Stay Invested for Long-Term Financial Security


Telling investors not to panic and stay invested in the market is an easy thing to say, yet, it’s a significantly more difficult thing for investors to do – especially if they believe some media reports that the market is “crashing.”

Yet, staying invested is exactly what investment professionals like Richard Evans, principal of Richard L. Evans Investment Management recommends. In fact, he emphatically stresses to the firm’s clients that the market isn’t crashing as much as it is going through a normal cycle.

“The biggest problem (that) investors – and most advisors make – is selling out when markets decline. They panic. I want to stay invested and keep buying when the markets are declining, so that we have more shares when the market recovers,” Evans explained.

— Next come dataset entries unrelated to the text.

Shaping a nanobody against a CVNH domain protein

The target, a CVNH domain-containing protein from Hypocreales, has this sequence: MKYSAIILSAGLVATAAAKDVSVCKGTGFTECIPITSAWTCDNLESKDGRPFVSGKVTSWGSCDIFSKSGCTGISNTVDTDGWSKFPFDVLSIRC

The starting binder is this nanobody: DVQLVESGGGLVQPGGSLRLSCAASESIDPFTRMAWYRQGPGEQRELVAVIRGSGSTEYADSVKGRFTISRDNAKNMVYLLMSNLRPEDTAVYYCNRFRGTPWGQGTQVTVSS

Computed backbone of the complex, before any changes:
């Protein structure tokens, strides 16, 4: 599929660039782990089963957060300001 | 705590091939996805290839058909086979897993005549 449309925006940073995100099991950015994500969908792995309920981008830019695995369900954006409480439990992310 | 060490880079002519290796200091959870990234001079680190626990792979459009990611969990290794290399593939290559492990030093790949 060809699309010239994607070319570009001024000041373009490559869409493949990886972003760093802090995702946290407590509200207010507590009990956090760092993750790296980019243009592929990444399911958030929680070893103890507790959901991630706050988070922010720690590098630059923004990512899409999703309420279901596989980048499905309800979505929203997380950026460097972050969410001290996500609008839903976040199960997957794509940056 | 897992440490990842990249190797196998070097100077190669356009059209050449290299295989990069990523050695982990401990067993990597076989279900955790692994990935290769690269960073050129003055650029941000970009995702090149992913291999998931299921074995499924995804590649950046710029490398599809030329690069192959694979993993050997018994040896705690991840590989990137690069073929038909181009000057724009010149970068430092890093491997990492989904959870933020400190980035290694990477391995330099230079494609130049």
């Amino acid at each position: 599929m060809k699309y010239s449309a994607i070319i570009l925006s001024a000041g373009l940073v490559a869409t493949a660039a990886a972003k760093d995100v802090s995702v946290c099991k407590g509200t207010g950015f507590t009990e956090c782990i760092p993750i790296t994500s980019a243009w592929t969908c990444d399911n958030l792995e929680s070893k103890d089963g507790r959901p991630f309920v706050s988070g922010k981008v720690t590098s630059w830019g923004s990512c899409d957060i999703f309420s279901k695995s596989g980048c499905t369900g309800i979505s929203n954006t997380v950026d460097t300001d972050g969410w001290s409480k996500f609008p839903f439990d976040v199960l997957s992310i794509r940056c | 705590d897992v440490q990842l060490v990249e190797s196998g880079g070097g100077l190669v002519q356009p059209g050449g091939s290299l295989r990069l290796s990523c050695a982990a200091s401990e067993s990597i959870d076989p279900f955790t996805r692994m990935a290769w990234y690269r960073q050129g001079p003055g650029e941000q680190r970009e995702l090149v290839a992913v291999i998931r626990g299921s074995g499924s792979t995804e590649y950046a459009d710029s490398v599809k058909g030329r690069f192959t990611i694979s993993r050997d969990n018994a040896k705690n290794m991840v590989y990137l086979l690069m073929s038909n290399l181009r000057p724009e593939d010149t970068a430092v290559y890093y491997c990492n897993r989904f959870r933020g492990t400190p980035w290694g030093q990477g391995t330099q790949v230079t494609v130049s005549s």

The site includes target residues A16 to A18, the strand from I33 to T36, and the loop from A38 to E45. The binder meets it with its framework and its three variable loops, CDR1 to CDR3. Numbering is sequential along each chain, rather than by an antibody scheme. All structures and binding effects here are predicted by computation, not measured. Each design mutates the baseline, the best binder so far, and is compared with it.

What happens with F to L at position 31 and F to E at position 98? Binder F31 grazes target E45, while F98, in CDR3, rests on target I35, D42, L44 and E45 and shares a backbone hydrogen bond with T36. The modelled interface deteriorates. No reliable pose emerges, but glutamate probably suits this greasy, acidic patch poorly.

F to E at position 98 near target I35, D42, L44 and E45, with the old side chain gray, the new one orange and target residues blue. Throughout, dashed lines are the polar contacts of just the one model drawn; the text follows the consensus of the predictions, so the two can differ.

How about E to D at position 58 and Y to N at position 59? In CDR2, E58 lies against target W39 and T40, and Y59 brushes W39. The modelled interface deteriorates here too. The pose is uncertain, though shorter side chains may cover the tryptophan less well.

Recovery statistics after the 2008 Great Recession – which saw a mass exodus of investors from the market – show, nearly a decade later, the rewards for staying in the market, even as the natural human “fight or flight” response urged people to exit during that time.

For example, an average investor with $10,000 in the American S&P 500 in January 2007 would see that amount drop to $5,800 by March 2009 when the bulk of the exit occurred. Leaving that $10,000 invested would have shown the average investor growth to $17,000 by the end of 2014, according to economic calculators factoring market responses during that time period. In fact, investing in a downturn often transforms into a significant increase when the market is up. If the same investor had added $10,000 at the end of March 2009 to the original $10,000 from January 2007, the value of his or her investment would have increased to $46,000.

“My clients want their money to grow safely over time,” Evans said. “We are not so much numbers as we are risk management. We do not advertise any performance numbers, as I do not want to attract any clients who want performance. When the markets are advancing, fine, but our emphasis is risk management on the downside. My clients want to sleep at night. They want to see their portfolios advance over a complete market cycle, which they do.”

Evans views ETFs and index funds as the biggest problem in today’s financial world. He labels them as “fads” and fool’s gold sold by stockbrokers whose first priority is not of a fiduciary nature. He sees them as high risk in portfolios; risk that does not aid an investor in reaching financial security goals, as they will only precipitate short-term selling.

“I believe in risk management above all, and place risk management above performance goals,” Evans said. “I construct portfolios so investors do not panic.”
Richard L. Evans Investment Management, LLC is an independent, registered investment advisory firm based in Flossmoor, Illinois.